The free floating screed is a device pioneered in the 1930s that revolutionized the asphalt paving process. The device is designed to spread and smooth out, or screed, the material (e.g. concrete or asphalt) below it.

== Description ==
The screed connects to the tractor portion of the paving machine via its tow arm. Paving material is transferred from the hopper at the front of the tractor to the screed, and augers spread it across the width of the screed. The material then flows out across the width of the screed at the desired depth. A screed operator stands on a platform at the center of the screed and controls the placement of the paving mixture. Adjusting screed settings will change the placement depth and width, as well as amount of material being placed. Many modern screeds can be run in an automatic mode, too.

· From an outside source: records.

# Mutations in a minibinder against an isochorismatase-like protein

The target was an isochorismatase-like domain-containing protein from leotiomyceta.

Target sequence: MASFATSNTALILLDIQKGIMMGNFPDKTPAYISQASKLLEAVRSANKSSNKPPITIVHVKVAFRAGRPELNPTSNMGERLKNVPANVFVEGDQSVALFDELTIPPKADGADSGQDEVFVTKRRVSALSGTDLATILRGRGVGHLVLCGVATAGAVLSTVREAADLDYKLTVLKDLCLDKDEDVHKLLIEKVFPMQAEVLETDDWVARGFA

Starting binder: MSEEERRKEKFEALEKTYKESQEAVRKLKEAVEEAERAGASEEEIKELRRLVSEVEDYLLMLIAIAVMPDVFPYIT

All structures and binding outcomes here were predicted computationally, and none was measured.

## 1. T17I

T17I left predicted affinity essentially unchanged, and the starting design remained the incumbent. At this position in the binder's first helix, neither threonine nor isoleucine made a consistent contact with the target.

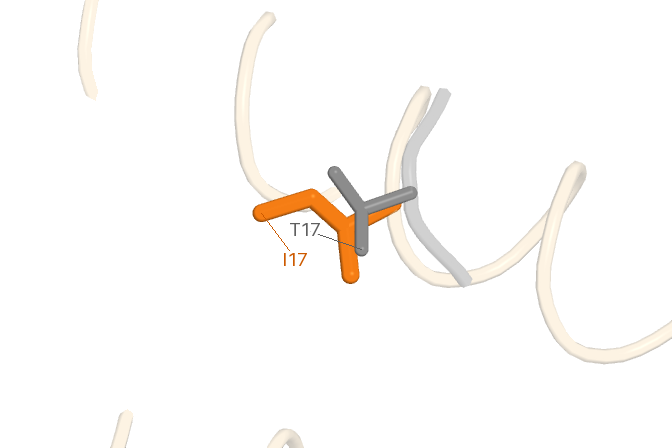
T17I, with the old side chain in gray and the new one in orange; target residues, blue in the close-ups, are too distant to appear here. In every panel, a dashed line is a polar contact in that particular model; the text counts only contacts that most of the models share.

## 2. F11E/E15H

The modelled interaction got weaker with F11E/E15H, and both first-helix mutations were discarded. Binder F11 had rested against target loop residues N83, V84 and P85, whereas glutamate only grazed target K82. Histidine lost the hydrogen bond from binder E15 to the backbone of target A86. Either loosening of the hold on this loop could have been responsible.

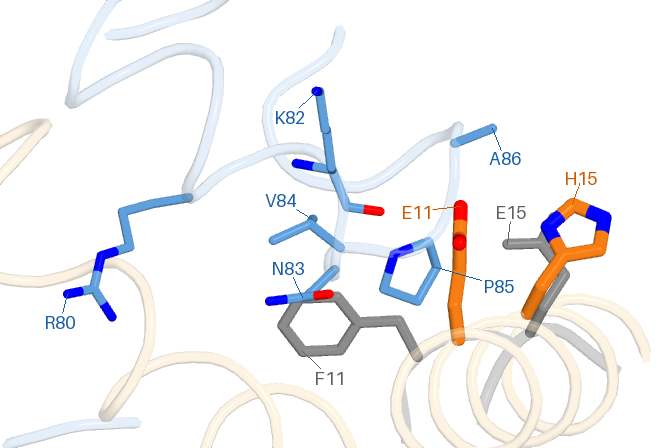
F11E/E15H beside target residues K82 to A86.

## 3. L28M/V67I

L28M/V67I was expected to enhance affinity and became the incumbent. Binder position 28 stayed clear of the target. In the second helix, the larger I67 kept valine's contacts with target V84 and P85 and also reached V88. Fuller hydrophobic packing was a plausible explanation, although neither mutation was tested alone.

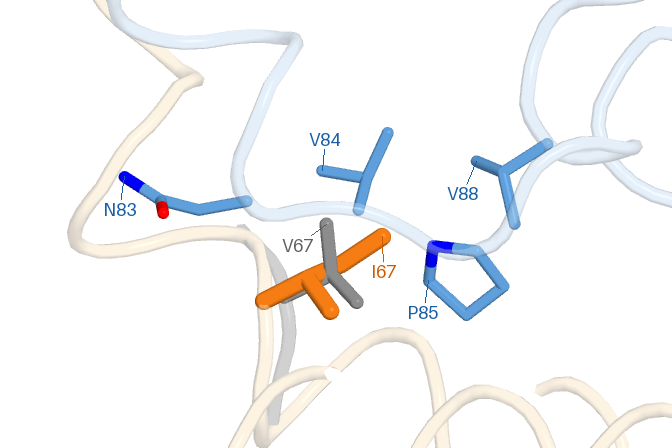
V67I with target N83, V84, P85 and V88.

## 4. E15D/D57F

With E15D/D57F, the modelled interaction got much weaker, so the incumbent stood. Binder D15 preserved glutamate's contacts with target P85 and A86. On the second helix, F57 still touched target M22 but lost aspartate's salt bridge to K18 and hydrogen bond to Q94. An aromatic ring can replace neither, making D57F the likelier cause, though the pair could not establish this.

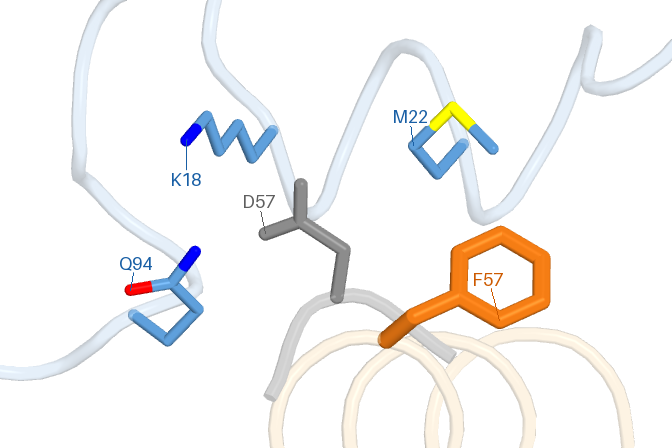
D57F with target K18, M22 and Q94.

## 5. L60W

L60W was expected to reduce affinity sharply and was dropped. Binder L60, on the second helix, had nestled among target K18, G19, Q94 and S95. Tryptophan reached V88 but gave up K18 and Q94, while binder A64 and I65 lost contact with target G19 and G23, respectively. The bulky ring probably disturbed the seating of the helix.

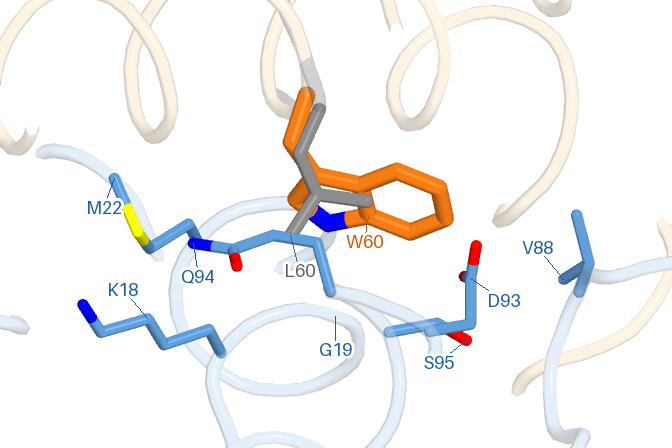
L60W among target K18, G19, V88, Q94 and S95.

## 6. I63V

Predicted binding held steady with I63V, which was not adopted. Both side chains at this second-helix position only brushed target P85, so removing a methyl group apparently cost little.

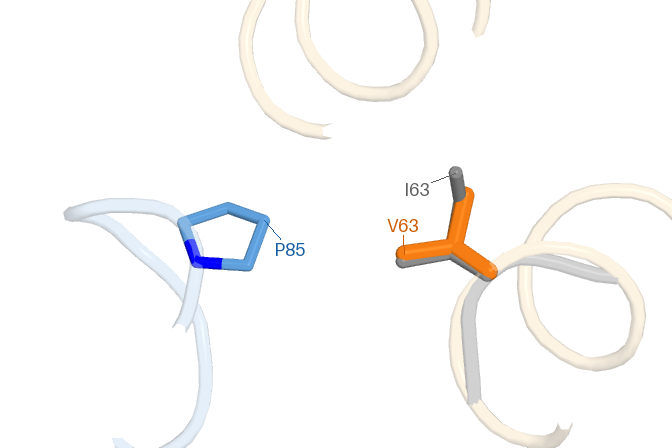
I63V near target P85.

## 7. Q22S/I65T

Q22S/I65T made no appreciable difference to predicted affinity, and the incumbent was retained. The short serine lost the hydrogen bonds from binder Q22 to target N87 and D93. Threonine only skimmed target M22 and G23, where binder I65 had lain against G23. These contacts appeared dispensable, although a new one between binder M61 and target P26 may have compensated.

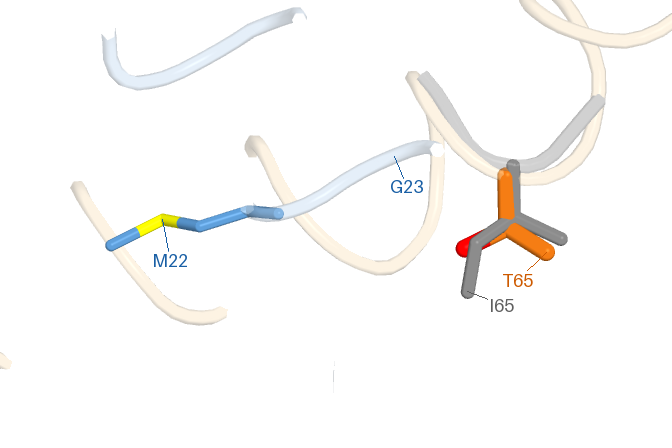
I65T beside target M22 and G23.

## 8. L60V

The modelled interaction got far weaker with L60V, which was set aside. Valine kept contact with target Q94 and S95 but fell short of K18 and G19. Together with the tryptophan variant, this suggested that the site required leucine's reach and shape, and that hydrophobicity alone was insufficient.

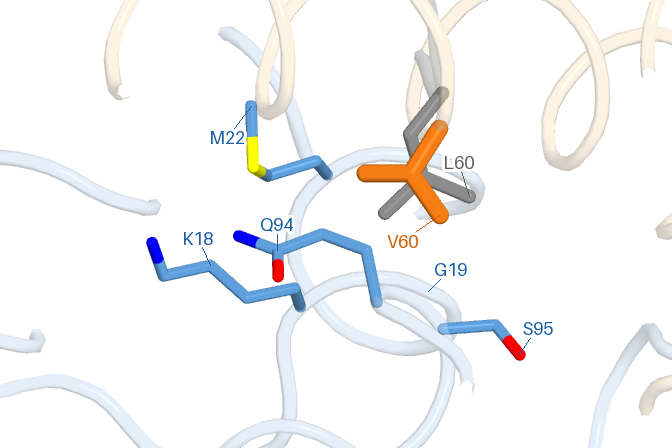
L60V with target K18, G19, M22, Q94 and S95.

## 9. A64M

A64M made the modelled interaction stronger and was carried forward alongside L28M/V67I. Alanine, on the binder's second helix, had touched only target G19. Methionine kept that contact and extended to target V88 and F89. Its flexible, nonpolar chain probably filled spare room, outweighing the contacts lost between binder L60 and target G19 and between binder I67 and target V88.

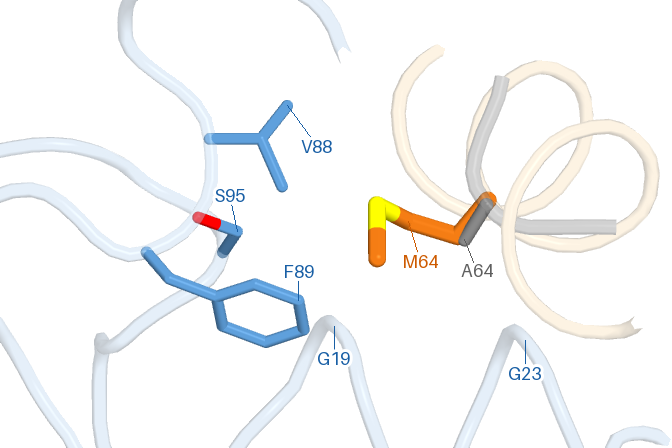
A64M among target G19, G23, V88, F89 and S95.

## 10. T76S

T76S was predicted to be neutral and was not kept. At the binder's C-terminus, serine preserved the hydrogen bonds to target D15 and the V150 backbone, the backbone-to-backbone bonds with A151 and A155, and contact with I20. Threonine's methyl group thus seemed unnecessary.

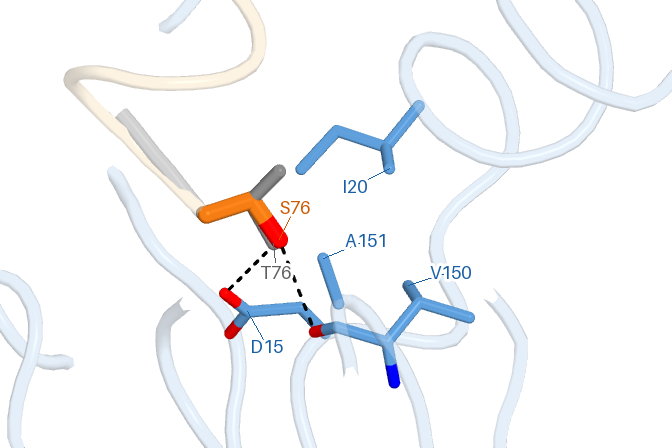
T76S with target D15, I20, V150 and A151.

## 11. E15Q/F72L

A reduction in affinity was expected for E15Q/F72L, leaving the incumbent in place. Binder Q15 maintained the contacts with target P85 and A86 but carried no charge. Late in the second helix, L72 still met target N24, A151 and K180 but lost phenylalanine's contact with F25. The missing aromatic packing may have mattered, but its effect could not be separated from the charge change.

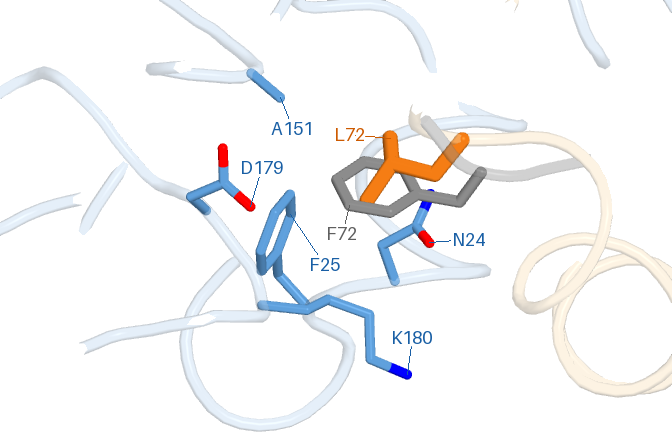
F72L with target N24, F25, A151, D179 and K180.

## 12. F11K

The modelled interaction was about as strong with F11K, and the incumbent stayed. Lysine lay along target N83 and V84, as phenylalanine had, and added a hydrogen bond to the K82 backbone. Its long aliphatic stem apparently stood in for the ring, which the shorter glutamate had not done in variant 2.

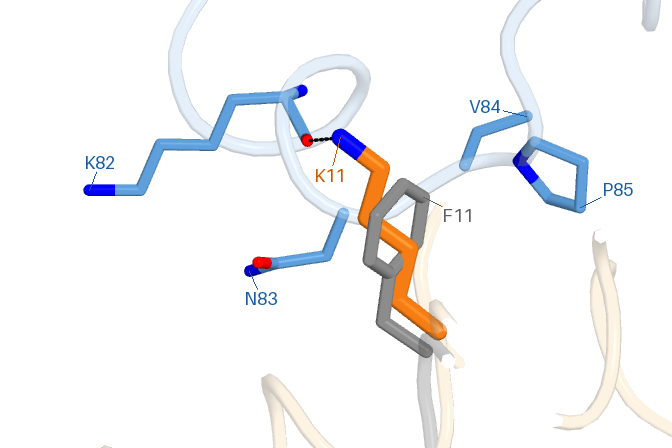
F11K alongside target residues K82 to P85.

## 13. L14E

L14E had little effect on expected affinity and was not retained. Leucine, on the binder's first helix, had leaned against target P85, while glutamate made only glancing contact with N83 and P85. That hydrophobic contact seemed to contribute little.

Because the only connection between the asphalt paver and the screed is the tow arm, the screed can "float" vertically relative to the paver. This allows the paver to traverse uneven ground while the screed floats over the material placed in front of it.

The free floating screed has become standard because of the smoothing or averaging effect it can have on the existing base course. The free floating screed has a number of forces acting on it that, when in equilibrium, allow the depth behind the screed to be constant.
- Tow arm pull: the force exerted on the screed by the paver dragging it
- Mass: the weight of the screed
- Resistance of the head of material: the opposing force exerted on the screed by the pile of material in front of the screed. This force depends in turn on the material's viscosity and mass.

The angle at which the tow arm pull is exerted on the screed also contributes to the motion; its resultant force is either added or subtracted from the mass of the screed.

If each of these forces is constant, altering the angle of the screed to the horizontal (angle of attack) will control the amount of material extruded behind the screed. Increasing the angle of attack will cause the screed to climb higher through the pile of material, and therefore raise its trailing edge, increasing the amount of material extruded behind the screed. Similarly, reducing the angle of attack will reduce the amount of material extruded.

== Patent ==
The free floating screed was first developed by Harry H. Barber, one of the founders of the Barber-Greene Co., in 1933 for which he received patent number three years later. Barber Green dominated the market for free floating screed equipment until the patent expired in 1955, and now all major asphalt paver manufacturers use this design principle in their equipment.